I'm a little surprised the total is that low, to be honest. Perhaps I need to watch Armageddon again.1
[Via WhackyparseThis, commenting at MetaFilter]
The best comment on MightyGodKing's heartbreaking, heartwarming, downright awesome Scenes From An Alternate Universe Where The Beatles Accepted Lorne Michaels' Generous Offer came from MarvinAndroid:
MarvinAndoid said on November 11th, 2009 at 2:16 am
I think Douglas Adams would appreciate this, and that's just about the best thing I can say about anything.
Note to newspaper publishers everywhere: if you announce that you're going to contract out the work of your copy editors, you can expect the memo you issue announcing the decision to be copy edited to within an inch of its life.1
[Via iamcal]
Q. What if Charlie Chaplin had been given the script for The Matrix?

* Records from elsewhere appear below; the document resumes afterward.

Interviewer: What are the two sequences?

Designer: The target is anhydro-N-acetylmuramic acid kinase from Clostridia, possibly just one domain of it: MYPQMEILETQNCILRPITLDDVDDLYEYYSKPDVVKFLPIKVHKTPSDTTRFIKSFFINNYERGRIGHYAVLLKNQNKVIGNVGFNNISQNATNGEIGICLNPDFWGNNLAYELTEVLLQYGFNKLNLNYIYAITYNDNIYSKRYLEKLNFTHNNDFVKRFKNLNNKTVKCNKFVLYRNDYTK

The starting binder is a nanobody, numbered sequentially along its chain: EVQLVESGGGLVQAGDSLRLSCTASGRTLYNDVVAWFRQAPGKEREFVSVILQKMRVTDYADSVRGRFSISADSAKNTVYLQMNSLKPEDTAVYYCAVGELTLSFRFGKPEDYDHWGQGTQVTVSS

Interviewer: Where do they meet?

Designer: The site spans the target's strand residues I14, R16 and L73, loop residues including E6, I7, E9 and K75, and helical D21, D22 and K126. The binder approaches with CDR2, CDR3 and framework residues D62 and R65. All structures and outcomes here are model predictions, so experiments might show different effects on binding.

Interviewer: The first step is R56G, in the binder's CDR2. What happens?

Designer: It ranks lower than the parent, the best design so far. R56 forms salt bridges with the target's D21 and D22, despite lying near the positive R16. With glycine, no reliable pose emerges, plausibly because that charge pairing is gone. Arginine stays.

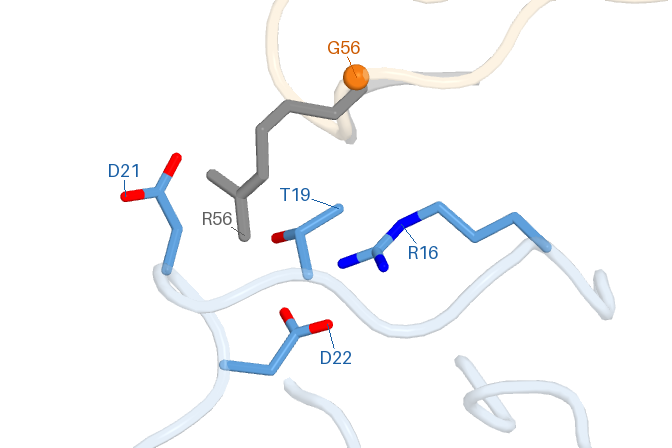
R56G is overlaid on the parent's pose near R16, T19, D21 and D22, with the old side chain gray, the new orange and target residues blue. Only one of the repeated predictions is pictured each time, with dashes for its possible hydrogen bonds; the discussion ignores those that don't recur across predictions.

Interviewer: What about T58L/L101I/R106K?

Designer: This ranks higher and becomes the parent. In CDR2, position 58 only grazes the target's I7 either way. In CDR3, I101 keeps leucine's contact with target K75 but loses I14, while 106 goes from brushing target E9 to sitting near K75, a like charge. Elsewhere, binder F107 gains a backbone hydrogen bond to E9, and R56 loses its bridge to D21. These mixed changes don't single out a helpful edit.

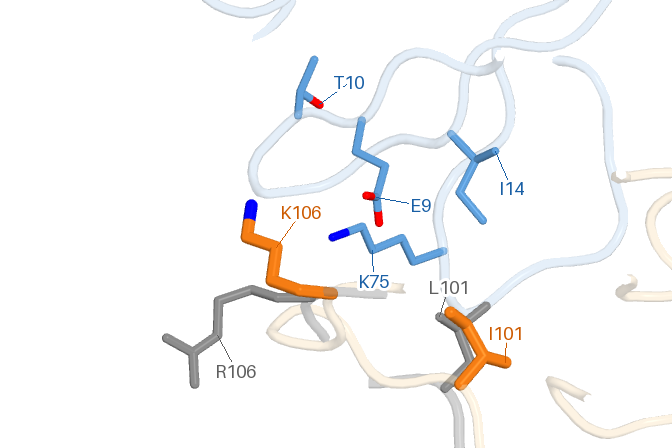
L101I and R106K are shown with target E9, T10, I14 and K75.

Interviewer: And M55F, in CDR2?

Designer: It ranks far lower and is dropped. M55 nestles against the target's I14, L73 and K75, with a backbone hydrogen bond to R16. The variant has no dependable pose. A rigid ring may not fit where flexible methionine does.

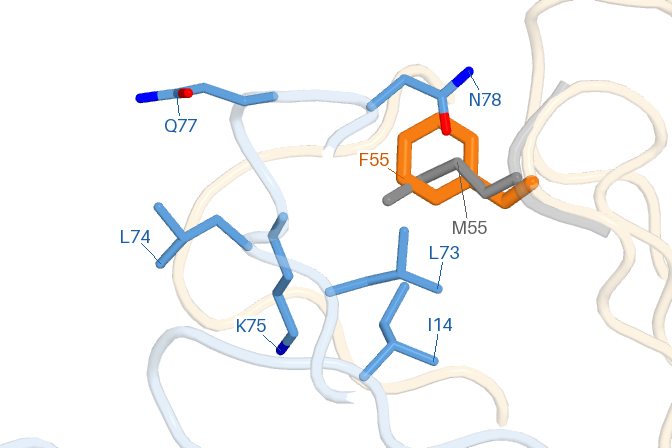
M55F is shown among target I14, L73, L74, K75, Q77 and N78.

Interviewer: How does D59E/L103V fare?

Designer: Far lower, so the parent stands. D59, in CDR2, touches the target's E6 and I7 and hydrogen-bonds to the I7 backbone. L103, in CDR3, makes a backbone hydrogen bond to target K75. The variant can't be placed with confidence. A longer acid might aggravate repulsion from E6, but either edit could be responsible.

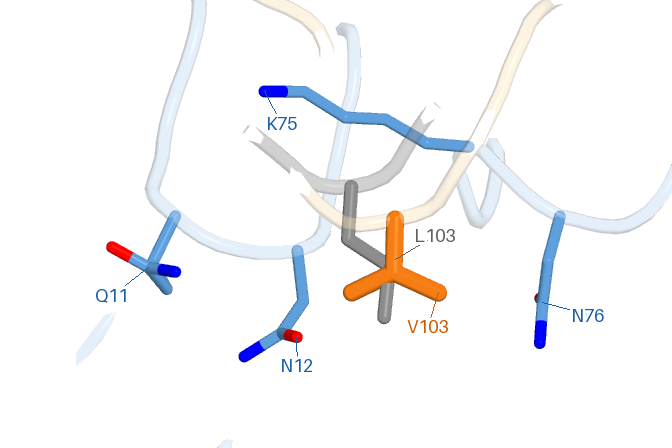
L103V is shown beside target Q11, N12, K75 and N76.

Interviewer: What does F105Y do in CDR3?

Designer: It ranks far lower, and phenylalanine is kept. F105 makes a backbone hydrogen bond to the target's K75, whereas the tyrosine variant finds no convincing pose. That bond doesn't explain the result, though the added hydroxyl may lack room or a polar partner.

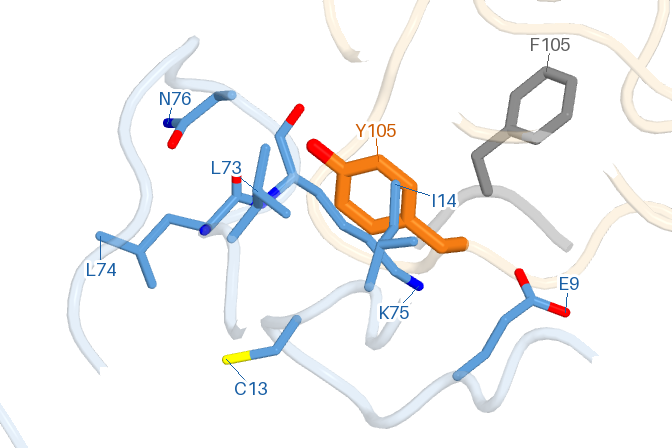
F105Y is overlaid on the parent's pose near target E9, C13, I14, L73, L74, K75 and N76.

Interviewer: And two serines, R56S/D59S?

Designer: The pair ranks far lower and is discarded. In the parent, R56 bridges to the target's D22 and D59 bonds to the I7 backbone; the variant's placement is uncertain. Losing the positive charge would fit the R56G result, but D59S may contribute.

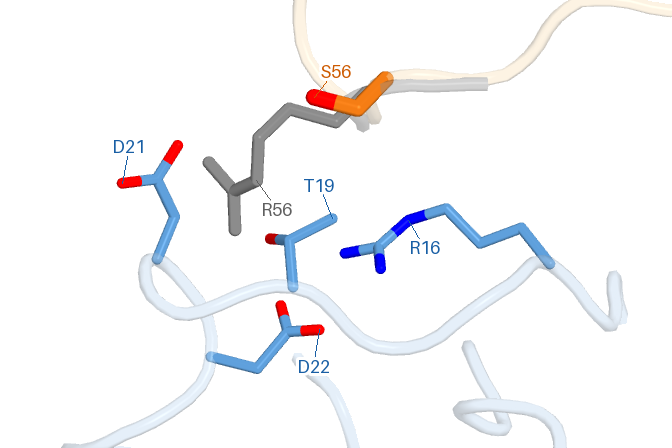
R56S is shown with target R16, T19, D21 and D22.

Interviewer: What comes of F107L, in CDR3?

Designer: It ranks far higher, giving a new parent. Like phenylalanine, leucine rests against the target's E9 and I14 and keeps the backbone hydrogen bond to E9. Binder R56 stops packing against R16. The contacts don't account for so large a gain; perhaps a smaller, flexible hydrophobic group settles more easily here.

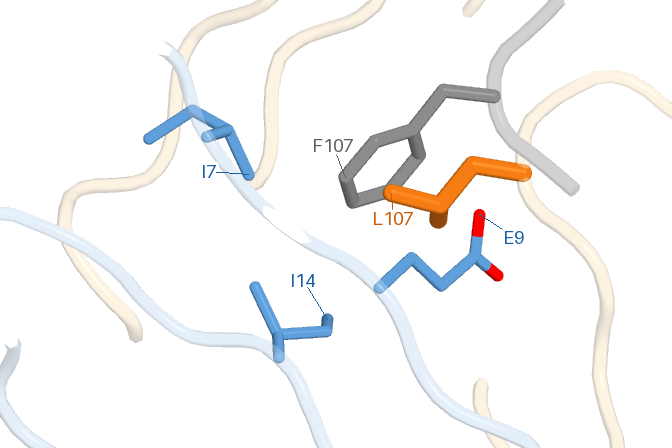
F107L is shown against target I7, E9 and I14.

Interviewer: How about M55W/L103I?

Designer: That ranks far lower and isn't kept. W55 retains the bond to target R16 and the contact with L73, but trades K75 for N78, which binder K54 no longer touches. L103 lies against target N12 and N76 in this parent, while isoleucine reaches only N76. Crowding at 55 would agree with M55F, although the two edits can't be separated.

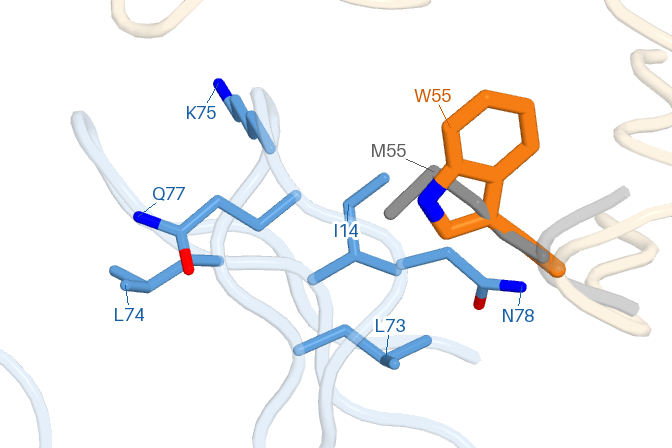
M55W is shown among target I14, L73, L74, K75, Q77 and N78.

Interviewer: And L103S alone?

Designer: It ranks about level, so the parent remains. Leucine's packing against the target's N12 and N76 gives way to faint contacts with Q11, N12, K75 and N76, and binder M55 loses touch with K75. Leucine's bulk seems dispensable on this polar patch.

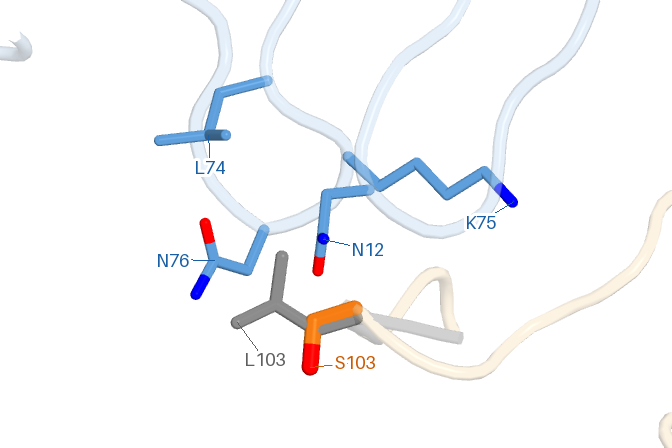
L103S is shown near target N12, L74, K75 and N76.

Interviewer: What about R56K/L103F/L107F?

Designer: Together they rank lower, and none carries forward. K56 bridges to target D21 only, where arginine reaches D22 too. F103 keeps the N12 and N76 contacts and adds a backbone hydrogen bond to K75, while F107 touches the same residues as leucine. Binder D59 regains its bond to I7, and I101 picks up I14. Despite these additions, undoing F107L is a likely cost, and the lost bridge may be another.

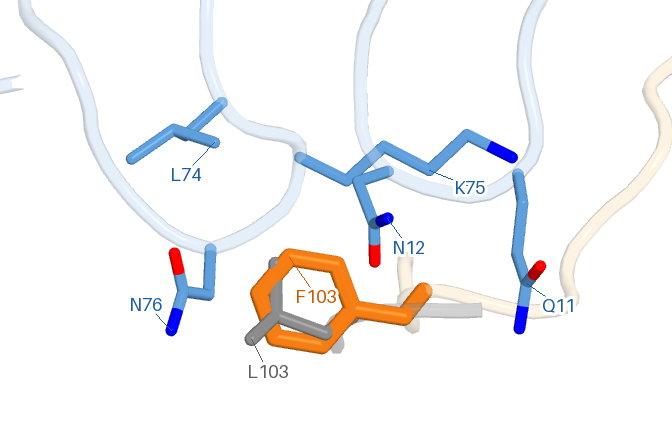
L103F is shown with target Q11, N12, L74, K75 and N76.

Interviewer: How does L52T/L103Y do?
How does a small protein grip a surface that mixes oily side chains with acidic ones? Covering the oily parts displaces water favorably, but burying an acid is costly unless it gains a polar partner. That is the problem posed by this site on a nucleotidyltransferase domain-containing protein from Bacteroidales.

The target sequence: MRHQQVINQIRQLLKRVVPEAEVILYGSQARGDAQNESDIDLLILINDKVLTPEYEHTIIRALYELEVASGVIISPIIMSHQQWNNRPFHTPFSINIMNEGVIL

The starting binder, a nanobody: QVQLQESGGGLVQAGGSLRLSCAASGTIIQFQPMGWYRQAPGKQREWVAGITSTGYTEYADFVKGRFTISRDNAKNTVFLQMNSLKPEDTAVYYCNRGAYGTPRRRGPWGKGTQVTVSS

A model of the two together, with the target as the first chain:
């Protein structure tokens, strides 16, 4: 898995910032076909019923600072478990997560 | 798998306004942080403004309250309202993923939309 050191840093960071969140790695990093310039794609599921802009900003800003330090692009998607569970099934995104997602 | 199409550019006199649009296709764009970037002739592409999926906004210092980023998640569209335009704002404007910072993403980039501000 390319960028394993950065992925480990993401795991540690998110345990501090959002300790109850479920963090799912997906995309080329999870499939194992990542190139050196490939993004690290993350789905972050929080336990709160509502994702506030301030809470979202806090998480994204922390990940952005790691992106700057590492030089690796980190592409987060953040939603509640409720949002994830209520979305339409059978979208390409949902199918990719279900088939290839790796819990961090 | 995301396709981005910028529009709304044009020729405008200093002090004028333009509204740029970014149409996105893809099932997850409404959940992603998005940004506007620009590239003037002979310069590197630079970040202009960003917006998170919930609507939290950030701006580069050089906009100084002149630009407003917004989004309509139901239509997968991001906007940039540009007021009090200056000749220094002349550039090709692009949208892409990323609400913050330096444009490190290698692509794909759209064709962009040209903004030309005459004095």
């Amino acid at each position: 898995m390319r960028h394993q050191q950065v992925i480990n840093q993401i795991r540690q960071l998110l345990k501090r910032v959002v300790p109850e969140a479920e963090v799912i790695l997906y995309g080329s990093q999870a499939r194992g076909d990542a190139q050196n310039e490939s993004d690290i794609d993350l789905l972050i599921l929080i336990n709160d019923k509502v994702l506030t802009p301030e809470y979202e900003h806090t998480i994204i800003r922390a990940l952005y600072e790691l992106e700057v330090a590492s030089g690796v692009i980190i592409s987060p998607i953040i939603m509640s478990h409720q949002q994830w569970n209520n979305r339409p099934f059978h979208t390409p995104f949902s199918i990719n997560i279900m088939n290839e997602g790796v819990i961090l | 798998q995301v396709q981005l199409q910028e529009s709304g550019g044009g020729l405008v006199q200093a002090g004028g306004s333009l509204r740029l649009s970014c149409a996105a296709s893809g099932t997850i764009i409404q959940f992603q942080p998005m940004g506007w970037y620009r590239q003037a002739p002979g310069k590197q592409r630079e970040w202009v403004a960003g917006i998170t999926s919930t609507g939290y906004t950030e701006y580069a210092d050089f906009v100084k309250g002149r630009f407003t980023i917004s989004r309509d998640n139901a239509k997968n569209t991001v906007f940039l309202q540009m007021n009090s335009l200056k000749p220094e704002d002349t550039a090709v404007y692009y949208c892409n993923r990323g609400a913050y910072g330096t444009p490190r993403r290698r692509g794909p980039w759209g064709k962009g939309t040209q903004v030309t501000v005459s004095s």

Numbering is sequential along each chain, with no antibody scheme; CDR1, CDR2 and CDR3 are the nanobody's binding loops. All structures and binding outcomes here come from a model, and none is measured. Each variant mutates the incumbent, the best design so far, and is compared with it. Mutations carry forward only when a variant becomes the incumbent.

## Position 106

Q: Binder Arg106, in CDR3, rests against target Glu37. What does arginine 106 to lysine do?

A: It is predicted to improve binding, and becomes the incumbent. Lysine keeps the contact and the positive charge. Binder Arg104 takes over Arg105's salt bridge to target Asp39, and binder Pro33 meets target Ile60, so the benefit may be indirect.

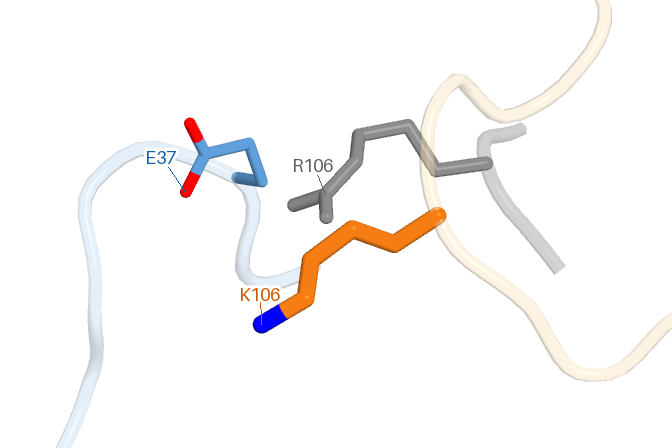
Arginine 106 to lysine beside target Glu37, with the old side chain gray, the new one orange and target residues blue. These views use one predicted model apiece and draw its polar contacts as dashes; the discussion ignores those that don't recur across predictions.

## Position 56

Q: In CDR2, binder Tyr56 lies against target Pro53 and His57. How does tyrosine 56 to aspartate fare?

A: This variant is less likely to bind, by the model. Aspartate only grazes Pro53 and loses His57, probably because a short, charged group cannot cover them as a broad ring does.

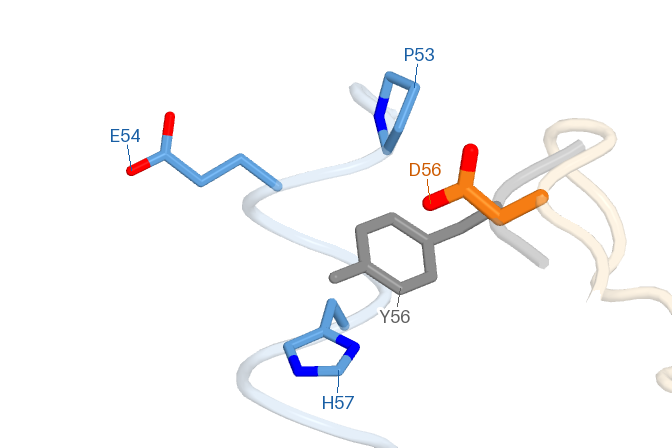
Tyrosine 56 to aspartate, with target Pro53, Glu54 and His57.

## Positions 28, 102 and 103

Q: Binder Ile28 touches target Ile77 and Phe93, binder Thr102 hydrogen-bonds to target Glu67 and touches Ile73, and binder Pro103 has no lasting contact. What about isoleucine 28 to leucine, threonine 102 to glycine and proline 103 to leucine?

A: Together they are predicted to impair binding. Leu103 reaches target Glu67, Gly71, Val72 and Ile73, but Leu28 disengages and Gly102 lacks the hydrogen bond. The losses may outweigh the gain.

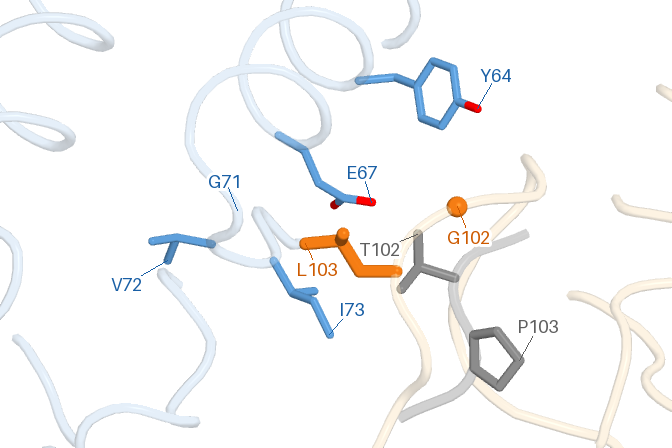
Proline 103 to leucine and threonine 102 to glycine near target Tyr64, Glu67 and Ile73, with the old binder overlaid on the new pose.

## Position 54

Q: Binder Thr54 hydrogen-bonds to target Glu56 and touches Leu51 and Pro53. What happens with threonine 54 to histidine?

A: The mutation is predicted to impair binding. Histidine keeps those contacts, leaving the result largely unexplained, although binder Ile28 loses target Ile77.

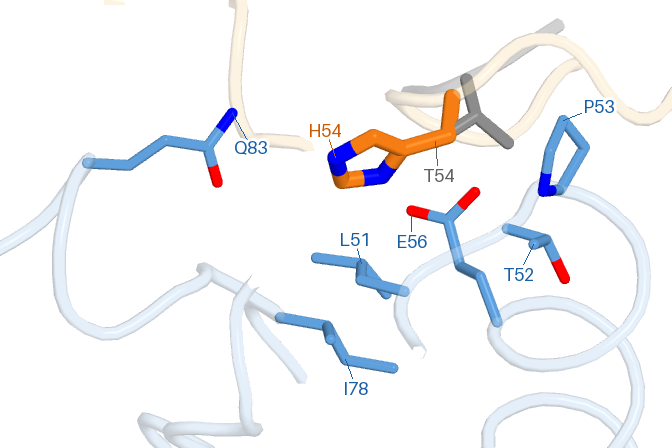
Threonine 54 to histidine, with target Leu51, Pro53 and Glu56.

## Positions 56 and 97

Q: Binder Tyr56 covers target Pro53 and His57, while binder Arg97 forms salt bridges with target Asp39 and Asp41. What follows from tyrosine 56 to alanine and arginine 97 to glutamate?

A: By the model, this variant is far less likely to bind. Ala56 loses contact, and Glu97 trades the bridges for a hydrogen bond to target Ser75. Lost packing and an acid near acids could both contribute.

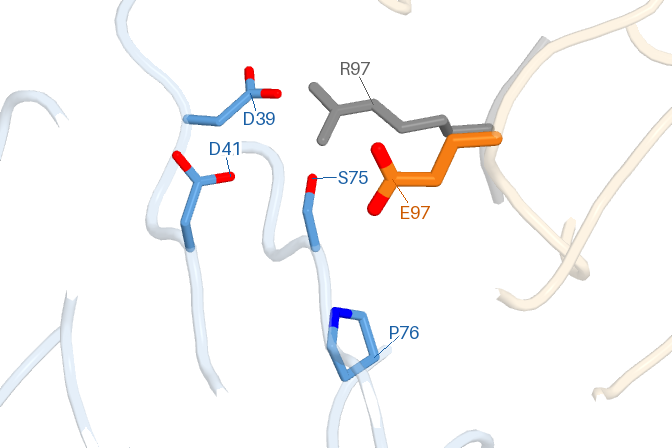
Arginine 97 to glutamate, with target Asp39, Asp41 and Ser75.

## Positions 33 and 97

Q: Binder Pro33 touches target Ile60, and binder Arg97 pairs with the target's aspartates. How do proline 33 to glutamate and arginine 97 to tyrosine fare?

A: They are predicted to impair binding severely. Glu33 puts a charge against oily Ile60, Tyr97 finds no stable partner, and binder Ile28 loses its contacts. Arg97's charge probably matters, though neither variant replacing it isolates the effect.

A. We'd have been invited to choose the grey pill, witnessed a bullet time pie fight, and seen Morpheus teach Neo how to box. Whoa!
[Via MetaFilter]
Scott Brown reckons America is finally ready for Doctor Who:
Before you brand me a Benedork Arnold, let me explain: There's a fix I just don't get from mainstream American science fiction, perhaps because of its grinding obsession with the imperialistic (and its depressive sibling, the dystopic), not to mention its wearisome push for ever-shinier effects. Like its not-so-distant cousin American religion, American sci-fi is fixated on final battles, ultimate judgment (particularly on questions of control and leadership), and an up-or-down vote on the whole good/evil issue. Even the most morally restless imaginings – the Losts and Battlestars – eventually prolapse into Bruckheimer-esque excerpts from the Book of Revelation. As an antidote, I turn to the Doctor – a fussy 900-year-old neurotic who's part Ancient Mariner, part Oxford don, with a whimsical fashion sense, a close acquaintance with defeat and futility, and a tendency to rattle on. He subscribes to no Force-like creed. No enlightened military Federation stands behind him, photon torpedoes at the ready – indeed, his race, the Time Lords, is more or less extinct. His signature gizmo isn't a blaster or a phaser but a souped-up screwdriver. His Millennium Falcon? The Tardis, which looks to the unschooled like an old telephone booth. It's actually a police call box, a relic from the '50s, and the ship's most spectacular feature isn't artillery; it's feng shui: It's bigger on the inside. The Doctor is courageous and heroic, sure, but in the Mèdecins Sans Frontiéres vein. Oh so Euro!